Önümüzdeki birkaç haftaki yazımlarımla sizleri dünyanın ünlü kitapçılarını ve kitaplıklarını gezmeye davet ediyorum. Gıpta etmenin yanında bu güzelliklerden, değerlerden haz duymanız dileğiyle…

Şefik Onat

“Kitapsever”lerle başlayalım söze

Yazarlığa soyunan herkes kitap tutkunudur mutlaka; çok ama pek çok okumadan kimsenin, “Haydi ben de yazayım,” diyerek kaleme davranabileceğini ya da günümüzdeki uygulamayla bilgisayar klavyesini tıkırdatmaya başlayabileceğini hiç sanmam. Kitap okumak da bir alışkanlık konusudur, küçük yaştan ailenin ya da okulda öğretmenin yönlendirmesiyle gelişir; ileri yaşlarda başlayan nadir görülür. Her kitap tutkunu günün birinde yazmaya başlayacak diye bir kural da yoktur elbette. Büyük çoğunluk sadece okumaktan haz duyar.

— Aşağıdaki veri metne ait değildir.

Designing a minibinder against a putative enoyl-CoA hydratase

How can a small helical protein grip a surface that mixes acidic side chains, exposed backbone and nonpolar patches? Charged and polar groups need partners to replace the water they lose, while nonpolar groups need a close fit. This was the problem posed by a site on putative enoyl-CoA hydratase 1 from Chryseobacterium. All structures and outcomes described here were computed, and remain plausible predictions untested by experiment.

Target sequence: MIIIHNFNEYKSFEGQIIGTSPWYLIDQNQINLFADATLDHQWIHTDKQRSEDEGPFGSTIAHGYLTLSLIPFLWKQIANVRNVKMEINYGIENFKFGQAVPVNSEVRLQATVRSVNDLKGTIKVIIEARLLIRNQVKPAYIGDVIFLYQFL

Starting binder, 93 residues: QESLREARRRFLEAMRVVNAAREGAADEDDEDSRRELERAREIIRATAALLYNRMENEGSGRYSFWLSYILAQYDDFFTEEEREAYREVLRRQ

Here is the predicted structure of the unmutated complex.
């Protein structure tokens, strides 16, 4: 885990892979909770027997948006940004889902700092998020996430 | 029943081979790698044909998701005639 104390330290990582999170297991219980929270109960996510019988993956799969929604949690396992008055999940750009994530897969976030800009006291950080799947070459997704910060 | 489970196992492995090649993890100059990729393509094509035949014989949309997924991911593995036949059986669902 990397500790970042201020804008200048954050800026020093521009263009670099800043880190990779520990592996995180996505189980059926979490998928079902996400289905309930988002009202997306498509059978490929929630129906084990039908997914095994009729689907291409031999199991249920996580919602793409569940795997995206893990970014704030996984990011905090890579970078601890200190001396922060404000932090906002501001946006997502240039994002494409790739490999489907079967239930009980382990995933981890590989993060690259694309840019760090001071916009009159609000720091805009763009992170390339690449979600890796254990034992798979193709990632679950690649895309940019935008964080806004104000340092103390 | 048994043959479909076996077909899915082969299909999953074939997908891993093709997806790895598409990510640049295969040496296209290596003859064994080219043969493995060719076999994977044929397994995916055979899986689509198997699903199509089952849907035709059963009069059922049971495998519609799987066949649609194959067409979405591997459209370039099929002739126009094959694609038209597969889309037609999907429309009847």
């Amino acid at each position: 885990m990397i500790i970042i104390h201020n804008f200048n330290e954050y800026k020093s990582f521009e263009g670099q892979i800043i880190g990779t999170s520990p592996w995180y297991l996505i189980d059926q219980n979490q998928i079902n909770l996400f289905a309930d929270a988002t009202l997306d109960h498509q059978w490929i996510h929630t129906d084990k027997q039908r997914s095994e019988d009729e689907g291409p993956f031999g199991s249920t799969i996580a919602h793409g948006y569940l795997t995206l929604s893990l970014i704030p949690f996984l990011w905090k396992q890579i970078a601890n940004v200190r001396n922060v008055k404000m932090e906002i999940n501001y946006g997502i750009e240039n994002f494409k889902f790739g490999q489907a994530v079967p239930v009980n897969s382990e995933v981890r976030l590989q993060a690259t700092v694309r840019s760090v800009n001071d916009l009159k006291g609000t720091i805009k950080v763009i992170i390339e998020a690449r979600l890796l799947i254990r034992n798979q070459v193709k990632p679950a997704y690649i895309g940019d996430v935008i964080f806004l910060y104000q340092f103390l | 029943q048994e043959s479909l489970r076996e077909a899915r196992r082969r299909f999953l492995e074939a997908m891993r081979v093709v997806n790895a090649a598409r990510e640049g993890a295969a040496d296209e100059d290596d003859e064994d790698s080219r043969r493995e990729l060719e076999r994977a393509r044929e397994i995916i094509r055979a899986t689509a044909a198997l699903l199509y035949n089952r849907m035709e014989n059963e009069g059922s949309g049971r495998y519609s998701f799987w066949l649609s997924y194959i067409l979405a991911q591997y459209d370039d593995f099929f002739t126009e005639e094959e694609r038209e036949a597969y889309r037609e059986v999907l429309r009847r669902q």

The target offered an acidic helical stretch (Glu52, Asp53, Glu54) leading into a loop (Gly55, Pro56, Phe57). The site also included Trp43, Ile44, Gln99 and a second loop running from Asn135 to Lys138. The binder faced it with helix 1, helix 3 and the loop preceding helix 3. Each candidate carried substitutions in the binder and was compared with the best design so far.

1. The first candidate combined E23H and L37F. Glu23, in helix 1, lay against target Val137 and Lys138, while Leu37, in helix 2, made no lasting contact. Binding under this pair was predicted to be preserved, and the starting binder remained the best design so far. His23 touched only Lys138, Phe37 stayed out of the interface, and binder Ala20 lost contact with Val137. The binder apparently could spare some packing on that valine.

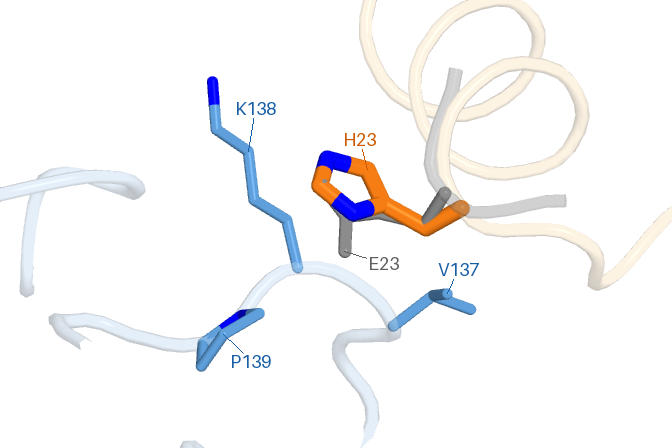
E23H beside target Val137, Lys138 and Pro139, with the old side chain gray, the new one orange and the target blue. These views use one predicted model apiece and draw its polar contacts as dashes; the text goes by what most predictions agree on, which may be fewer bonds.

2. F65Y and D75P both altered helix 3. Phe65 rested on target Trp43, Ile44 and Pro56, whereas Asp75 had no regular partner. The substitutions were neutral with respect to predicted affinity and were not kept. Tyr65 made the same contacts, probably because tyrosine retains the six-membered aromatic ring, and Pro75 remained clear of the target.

“Kitap tutkunu” dedim, “kitapsever” de diyebiliriz böylelerine, bendeniz gibi ileri düzeyde olanlara ise “kitap kurdu” ya da Frenkçeden gelen “bibliofil” (bibliophile) denir ki temeli eski Yunancaya dayanır. “Biblio” Yunancada “kitap”, “phile” ise “sever” demektir. “Kitapseverlik”, yani bu sevgi de “bibliofili” ya da “bibliofilizm” olarak adlandırılır.

Haydi az daha derine bakalım. “Biblio” kelimesi antik Fenike liman kenti “Biblos”tan kaynaklanır (Arapçası Cübeyl), bu adın verilmesi nedeni de eski Yunancada yazı yazmak amacıyla kullanılan papirüsün en büyük ticaret limanı olmasındandır.

Carl Spitzweg’in 1850 tarihli “Kitap Kurdu” tablosu. (Orijinali Almanya’nın Schweinfurt kentindeki Georg Schäfer Müzesindedir.)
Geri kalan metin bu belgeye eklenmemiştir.